Una riflessione lucida, a tratti nostalgica, ma soprattutto critica e appassionata. È quella che arriva da un lettore originario di Foggia, Ermanno Maccione lontano dalla città da oltre cinquant’anni ma ancora profondamente legato alla sua terra, che ha voluto intervenire nel dibattito sul futuro dello scalo “Gino Lisa” e, più in generale, sullo sviluppo della Capitanata.
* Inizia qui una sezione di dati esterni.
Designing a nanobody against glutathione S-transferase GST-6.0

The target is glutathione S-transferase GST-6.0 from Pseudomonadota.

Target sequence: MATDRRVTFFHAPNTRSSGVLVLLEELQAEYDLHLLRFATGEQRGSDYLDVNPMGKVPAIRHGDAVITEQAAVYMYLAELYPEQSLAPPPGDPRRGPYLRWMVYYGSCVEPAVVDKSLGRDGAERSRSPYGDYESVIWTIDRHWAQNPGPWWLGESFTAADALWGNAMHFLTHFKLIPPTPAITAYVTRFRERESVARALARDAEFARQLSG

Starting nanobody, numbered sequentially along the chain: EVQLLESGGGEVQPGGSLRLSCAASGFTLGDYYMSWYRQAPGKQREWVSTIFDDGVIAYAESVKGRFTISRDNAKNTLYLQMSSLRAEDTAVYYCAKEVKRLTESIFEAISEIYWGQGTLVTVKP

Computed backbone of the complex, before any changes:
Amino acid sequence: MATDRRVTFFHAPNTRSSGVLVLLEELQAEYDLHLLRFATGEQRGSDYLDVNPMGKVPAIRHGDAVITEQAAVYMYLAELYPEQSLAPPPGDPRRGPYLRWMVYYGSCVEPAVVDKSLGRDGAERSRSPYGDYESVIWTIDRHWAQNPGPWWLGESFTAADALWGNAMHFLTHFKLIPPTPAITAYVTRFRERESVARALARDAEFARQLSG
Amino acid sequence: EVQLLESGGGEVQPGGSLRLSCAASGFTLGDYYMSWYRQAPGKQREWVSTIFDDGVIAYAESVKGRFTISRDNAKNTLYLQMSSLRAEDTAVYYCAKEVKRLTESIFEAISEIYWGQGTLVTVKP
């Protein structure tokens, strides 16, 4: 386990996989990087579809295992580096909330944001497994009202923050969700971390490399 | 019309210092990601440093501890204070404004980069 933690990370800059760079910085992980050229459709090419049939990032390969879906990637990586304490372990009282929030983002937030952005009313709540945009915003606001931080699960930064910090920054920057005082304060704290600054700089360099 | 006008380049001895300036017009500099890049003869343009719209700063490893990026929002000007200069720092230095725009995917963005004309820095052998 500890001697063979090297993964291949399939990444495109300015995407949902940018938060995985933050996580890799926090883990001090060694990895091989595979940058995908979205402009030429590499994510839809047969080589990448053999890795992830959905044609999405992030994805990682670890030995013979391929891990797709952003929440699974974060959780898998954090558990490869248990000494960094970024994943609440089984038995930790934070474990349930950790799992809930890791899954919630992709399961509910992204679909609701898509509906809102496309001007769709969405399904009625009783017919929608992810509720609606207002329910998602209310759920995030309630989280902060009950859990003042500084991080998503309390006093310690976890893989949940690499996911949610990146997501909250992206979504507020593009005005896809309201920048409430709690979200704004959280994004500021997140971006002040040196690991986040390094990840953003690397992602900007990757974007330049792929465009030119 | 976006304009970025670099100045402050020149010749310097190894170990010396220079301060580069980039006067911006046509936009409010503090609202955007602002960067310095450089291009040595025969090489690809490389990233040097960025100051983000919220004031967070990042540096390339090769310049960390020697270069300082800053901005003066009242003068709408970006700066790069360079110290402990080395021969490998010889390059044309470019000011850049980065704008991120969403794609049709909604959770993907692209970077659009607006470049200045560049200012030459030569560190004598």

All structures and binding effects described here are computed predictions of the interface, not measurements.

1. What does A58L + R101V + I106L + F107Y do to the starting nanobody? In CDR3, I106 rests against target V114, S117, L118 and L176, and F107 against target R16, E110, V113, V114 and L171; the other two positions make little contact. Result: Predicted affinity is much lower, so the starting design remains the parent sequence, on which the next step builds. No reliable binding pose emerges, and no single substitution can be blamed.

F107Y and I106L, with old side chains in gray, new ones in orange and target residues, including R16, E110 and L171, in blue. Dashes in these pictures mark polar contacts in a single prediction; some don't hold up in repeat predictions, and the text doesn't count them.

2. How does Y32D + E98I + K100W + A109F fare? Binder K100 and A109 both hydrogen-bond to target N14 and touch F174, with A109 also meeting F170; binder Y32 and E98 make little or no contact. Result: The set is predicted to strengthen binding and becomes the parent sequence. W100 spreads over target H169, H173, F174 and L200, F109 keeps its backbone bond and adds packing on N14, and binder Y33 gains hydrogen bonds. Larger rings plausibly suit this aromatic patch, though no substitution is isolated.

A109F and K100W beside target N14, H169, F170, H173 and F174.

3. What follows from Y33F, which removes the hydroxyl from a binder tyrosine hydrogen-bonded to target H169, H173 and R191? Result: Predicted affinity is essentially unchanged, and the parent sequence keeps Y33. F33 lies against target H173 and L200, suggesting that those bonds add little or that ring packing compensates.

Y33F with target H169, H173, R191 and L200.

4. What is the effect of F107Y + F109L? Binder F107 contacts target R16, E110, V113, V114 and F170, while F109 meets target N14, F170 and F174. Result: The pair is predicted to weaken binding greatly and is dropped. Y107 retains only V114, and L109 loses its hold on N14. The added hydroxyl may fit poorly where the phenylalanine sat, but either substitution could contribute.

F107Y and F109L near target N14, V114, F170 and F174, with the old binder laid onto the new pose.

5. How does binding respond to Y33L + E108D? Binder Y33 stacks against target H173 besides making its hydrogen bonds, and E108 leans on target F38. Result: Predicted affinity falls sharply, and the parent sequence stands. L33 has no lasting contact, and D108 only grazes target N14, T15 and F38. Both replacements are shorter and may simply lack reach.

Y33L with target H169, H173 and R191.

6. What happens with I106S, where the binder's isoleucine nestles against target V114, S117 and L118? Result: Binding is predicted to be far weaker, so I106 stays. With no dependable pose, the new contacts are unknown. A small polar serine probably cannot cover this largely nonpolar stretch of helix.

Il nodo aeroporto e il richiamo al Gargano
Il punto di partenza è la proposta del presidente di Aeroporti di Puglia, Antonio Vasile di rinominare lo scalo foggiano in “Aeroporto del Gargano”, idea che il lettore definisce condivisibile perché capace di proiettare il territorio in una dimensione turistica più ampia. Il Gargano, osserva, rappresenta una risorsa fondamentale ma ancora oggi penalizzata da un isolamento infrastrutturale che ne limita le potenzialità.
Secondo il lettore, tuttavia, il cambio di nome rischia di restare solo un’operazione simbolica se non accompagnata da interventi concreti. In particolare, viene evidenziata la necessità di completare collegamenti strategici come la futura superstrada tra Manfredonia e Peschici e, soprattutto, un’infrastruttura ferroviaria lungo lo stesso asse, oggi completamente assente.
“Senza strade e ferrovie restano solo slogan”
È proprio sul tema dei trasporti che la lettera si fa più incisiva. “Senza queste opere – è il senso della riflessione – ogni progetto di rilancio resta incompleto”. Il Gargano, infatti, continua a essere diviso tra altri bacini aeroportuali, come quelli di Bari e Pescara, a discapito del territorio foggiano.
Il lettore sottolinea come la vera sfida sia superare l’isolamento storico attraverso investimenti strutturali, anche complessi come la realizzazione di gallerie ferroviarie, ritenuti però indispensabili per un reale sviluppo.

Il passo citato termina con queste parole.